*Task objective*:
A copy is needed of each line in the records that has the word "structure".

*Data provided*:
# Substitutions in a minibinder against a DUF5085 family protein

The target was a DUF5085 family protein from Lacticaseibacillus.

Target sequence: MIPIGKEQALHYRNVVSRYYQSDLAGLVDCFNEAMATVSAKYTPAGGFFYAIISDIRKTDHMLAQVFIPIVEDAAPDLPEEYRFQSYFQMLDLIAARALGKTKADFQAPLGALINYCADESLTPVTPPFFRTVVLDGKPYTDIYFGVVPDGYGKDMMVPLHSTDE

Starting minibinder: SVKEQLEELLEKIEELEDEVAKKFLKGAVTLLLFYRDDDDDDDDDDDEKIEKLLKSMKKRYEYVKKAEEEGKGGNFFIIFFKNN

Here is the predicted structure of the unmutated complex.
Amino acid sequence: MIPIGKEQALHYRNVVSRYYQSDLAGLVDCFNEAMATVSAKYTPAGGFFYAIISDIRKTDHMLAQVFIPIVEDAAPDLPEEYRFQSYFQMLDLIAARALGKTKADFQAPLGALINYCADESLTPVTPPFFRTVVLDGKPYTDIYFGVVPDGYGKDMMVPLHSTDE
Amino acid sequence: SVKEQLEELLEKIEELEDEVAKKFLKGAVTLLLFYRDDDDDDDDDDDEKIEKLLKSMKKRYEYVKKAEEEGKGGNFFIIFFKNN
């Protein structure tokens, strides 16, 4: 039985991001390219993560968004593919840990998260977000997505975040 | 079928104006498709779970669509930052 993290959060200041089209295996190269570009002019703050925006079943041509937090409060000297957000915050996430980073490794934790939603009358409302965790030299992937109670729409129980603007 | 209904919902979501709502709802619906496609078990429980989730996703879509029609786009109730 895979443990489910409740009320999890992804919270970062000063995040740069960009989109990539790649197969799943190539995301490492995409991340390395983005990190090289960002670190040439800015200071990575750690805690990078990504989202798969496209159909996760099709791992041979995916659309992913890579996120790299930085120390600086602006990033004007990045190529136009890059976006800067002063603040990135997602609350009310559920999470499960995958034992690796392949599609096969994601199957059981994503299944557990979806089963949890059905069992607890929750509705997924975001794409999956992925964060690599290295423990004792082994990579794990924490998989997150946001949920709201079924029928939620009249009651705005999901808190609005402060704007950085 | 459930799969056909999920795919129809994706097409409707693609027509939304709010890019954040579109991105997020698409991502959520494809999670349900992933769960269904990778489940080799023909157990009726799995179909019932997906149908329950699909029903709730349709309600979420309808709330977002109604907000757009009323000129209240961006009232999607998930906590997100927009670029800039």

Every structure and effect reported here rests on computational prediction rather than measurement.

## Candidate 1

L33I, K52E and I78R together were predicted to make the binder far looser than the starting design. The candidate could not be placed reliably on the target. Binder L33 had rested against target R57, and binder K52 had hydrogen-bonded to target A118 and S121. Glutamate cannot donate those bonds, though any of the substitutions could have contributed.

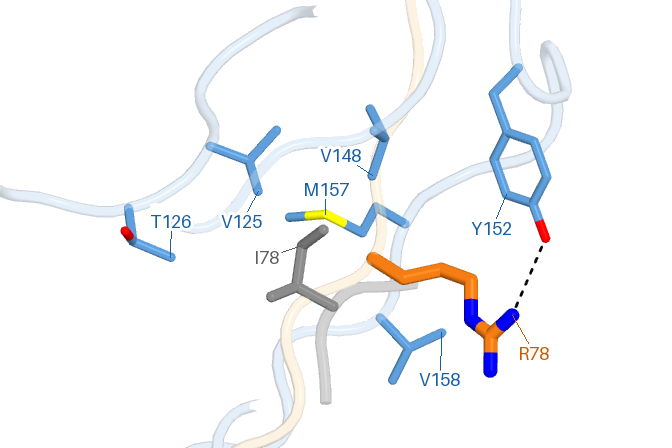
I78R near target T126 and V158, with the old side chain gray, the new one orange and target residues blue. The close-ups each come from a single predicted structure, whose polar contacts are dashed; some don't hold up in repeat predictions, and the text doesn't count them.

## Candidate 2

*Exercise result*:
Here is the predicted structure of the unmutated complex.
């Protein structure tokens, strides 16, 4: 039985991001390219993560968004593919840990998260977000997505975040 | 079928104006498709779970669509930052 993290959060200041089209295996190269570009002019703050925006079943041509937090409060000297957000915050996430980073490794934790939603009358409302965790030299992937109670729409129980603007 | 209904919902979501709502709802619906496609078990429980989730996703879509029609786009109730 895979443990489910409740009320999890992804919270970062000063995040740069960009989109990539790649197969799943190539995301490492995409991340390395983005990190090289960002670190040439800015200071990575750690805690990078990504989202798969496209159909996760099709791992041979995916659309992913890579996120790299930085120390600086602006990033004007990045190529136009890059976006800067002063603040990135997602609350009310559920999470499960995958034992690796392949599609096969994601199957059981994503299944557990979806089963949890059905069992607890929750509705997924975001794409999956992925964060690599290295423990004792082994990579794990924490998989997150946001949920709201079924029928939620009249009651705005999901808190609005402060704007950085 | 459930799969056909999920795919129809994706097409409707693609027509939304709010890019954040579109991105997020698409991502959520494809999670349900992933769960269904990778489940080799023909157990009726799995179909019932997906149908329950699909029903709730349709309600979420309808709330977002109604907000757009009323000129209240961006009232999607998930906590997100927009670029800039």
Every structure and effect reported here rests on computational prediction rather than measurement.
I78R near target T126 and V158, with the old side chain gray, the new one orange and target residues blue. The close-ups each come from a single predicted structure, whose polar contacts are dashed; some don't hold up in repeat predictions, and the text doesn't count them.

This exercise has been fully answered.